> _Task input_:
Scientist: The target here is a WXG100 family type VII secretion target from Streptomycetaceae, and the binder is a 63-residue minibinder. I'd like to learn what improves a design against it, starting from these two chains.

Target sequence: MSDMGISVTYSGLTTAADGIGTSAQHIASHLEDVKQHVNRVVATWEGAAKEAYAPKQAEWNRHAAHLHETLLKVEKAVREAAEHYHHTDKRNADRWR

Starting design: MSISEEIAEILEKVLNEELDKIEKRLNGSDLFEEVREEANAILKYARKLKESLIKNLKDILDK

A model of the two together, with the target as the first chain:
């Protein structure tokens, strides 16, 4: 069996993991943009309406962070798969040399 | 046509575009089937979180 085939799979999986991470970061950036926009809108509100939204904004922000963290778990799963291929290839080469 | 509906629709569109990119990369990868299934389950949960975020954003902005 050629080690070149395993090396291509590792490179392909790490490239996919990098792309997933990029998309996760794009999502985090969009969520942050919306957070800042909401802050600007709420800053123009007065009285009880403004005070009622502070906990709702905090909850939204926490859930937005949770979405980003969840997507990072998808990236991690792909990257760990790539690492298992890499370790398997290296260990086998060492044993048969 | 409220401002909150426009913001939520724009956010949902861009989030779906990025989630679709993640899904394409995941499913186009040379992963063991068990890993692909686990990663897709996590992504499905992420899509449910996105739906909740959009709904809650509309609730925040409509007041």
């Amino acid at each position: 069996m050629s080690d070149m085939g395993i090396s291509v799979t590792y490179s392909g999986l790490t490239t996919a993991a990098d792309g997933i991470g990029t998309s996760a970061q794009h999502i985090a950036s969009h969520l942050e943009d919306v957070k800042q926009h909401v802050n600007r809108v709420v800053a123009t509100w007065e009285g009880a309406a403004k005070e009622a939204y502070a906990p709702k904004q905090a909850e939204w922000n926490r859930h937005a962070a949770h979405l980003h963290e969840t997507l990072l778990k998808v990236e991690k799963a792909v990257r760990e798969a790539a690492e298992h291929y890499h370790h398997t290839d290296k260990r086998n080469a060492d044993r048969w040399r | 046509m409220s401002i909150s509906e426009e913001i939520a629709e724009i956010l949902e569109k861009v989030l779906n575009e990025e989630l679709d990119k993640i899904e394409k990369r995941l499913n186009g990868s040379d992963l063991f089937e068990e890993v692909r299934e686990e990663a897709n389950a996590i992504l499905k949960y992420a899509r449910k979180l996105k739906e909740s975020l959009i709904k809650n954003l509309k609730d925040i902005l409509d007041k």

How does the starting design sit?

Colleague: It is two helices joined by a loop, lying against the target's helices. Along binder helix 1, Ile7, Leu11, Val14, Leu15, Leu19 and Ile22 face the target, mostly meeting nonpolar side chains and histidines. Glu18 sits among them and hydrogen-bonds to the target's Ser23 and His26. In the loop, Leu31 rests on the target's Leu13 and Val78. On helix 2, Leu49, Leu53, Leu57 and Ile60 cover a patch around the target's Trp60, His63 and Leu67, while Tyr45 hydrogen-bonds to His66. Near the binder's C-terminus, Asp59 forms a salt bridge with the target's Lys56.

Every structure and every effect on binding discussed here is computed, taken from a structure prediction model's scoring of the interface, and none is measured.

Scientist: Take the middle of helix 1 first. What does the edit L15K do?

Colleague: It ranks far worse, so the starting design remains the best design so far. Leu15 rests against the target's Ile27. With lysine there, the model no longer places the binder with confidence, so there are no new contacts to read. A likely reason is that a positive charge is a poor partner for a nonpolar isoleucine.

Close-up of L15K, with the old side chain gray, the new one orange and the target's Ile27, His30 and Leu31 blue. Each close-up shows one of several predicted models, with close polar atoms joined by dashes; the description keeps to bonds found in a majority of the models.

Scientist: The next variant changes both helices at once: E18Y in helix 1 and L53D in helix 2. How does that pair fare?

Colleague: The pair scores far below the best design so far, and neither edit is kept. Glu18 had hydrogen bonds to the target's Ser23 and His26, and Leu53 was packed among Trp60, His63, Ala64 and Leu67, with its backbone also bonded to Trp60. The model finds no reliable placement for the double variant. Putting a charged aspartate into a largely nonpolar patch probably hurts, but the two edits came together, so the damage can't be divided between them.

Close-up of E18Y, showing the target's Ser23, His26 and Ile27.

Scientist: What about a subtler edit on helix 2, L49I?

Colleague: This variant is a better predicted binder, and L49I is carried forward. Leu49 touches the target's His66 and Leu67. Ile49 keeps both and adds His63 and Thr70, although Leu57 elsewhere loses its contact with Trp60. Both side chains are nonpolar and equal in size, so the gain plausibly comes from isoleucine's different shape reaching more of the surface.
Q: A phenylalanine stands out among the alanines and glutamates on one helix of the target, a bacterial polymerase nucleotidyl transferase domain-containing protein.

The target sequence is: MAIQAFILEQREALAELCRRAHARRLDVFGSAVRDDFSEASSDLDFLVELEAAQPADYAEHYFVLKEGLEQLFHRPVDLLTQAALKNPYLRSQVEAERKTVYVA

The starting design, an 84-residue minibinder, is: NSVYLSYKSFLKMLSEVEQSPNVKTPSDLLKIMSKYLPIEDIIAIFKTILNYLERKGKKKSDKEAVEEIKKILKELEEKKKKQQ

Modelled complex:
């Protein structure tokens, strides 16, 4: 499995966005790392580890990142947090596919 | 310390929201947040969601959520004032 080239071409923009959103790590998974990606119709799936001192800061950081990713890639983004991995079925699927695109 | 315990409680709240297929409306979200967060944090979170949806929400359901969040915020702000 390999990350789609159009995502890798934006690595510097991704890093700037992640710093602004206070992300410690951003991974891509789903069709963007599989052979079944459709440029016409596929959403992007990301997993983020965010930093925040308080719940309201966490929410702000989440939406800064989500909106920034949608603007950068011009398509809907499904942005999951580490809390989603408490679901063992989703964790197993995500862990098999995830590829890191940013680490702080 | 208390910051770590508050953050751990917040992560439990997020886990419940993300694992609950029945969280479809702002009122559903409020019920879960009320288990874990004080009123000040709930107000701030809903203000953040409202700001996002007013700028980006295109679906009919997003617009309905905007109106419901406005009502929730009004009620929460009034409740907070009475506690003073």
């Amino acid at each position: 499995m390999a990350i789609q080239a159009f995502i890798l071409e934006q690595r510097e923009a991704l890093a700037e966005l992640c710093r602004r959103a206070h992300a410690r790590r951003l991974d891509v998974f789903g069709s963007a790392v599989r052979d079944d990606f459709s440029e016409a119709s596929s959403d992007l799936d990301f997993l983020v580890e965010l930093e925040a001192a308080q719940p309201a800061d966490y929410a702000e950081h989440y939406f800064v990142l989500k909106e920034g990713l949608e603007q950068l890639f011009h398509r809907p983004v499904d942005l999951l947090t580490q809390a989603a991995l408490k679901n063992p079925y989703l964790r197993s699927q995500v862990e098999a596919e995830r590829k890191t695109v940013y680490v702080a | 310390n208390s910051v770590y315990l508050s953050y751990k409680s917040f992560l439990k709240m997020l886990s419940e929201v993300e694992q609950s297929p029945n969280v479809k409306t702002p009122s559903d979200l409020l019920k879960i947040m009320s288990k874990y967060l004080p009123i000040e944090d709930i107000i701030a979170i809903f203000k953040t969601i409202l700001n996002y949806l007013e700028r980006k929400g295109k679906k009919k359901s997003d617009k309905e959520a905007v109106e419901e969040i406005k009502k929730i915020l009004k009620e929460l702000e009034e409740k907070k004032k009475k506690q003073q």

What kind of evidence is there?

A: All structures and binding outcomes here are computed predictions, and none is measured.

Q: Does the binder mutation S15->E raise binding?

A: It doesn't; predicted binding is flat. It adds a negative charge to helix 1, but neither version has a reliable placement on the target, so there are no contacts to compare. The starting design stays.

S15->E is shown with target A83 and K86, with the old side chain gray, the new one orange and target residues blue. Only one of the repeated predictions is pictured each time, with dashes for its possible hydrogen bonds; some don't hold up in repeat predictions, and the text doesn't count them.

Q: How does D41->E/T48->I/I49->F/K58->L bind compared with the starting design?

> _What the task requires_: Scan the material for the word "that". Return every line where it is found.

> _Response to the exercise_:
Colleague: It ranks far worse, so the starting design remains the best design so far. Leu15 rests against the target's Ile27. With lysine there, the model no longer places the binder with confidence, so there are no new contacts to read. A likely reason is that a positive charge is a poor partner for a nonpolar isoleucine.
Scientist: The next variant changes both helices at once: E18Y in helix 1 and L53D in helix 2. How does that pair fare?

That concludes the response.